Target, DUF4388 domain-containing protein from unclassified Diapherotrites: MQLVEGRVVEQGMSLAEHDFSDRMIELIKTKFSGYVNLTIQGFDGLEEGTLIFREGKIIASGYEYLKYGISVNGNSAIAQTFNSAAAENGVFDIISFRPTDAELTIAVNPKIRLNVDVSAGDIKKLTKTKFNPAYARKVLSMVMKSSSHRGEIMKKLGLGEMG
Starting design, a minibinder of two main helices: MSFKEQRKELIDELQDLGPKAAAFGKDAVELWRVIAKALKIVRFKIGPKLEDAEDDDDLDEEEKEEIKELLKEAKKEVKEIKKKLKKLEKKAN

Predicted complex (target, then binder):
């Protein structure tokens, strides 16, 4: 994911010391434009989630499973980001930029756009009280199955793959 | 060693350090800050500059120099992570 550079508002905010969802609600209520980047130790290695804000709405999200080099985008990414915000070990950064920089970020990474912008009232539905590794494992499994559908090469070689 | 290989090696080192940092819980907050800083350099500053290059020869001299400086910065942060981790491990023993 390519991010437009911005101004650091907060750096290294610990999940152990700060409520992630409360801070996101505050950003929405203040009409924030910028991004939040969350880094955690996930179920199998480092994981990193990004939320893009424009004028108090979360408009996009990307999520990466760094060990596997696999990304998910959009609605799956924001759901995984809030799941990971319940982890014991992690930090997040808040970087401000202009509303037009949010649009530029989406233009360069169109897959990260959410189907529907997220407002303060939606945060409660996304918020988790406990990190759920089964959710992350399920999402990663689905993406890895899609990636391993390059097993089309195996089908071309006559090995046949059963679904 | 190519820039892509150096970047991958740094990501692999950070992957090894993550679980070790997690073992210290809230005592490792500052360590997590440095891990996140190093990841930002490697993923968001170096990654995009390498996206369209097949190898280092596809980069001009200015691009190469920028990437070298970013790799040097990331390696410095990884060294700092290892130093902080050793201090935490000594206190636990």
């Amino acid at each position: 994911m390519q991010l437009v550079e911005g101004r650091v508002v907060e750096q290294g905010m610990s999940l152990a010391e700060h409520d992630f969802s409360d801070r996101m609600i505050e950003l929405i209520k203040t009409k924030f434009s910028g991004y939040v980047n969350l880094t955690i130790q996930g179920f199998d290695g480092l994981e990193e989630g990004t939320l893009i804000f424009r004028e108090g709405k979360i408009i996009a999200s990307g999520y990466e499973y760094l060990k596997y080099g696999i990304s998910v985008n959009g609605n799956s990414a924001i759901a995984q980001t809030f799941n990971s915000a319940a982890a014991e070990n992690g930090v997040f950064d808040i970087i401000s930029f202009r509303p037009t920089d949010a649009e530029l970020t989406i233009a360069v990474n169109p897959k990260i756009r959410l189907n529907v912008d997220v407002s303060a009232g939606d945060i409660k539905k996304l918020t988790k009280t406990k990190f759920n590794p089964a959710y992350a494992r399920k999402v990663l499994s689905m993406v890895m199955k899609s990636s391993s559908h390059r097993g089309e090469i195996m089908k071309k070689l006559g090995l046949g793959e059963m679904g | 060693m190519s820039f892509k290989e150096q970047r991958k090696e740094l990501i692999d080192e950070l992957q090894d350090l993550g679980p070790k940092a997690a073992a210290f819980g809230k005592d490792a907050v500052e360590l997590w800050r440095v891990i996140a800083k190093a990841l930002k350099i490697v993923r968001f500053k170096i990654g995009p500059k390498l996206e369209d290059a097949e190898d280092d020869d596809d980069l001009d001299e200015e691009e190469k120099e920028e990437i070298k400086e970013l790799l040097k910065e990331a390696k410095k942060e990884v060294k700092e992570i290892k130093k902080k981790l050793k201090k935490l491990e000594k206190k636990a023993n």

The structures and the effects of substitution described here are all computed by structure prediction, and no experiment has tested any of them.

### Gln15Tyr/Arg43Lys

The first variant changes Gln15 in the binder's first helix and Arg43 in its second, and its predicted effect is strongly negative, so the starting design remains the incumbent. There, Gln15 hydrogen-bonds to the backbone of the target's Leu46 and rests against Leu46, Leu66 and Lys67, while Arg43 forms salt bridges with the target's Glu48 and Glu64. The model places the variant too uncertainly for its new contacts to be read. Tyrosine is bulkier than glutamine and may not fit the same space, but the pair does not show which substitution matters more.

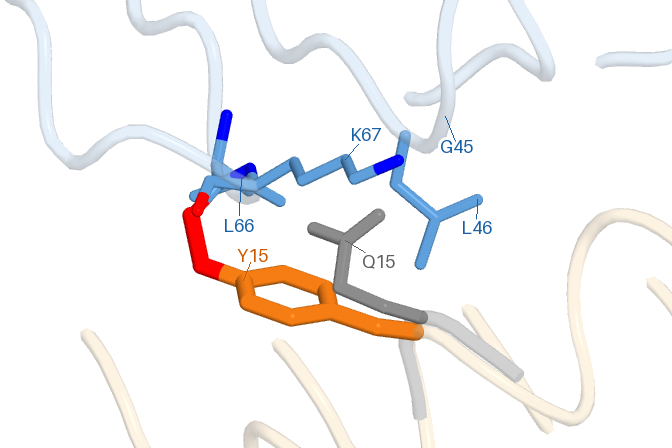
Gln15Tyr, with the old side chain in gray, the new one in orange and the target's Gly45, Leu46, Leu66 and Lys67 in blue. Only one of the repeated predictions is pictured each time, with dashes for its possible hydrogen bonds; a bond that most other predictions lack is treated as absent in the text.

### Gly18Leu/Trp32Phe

===============

Copy the lines of the data above exactly as written, beginning with the line containing "The structures and" and ending with the line containing "### Gln15Tyr/Arg43Lys", and leave out all other lines.

Finished task:
The structures and the effects of substitution described here are all computed by structure prediction, and no experiment has tested any of them.

### Gln15Tyr/Arg43Lys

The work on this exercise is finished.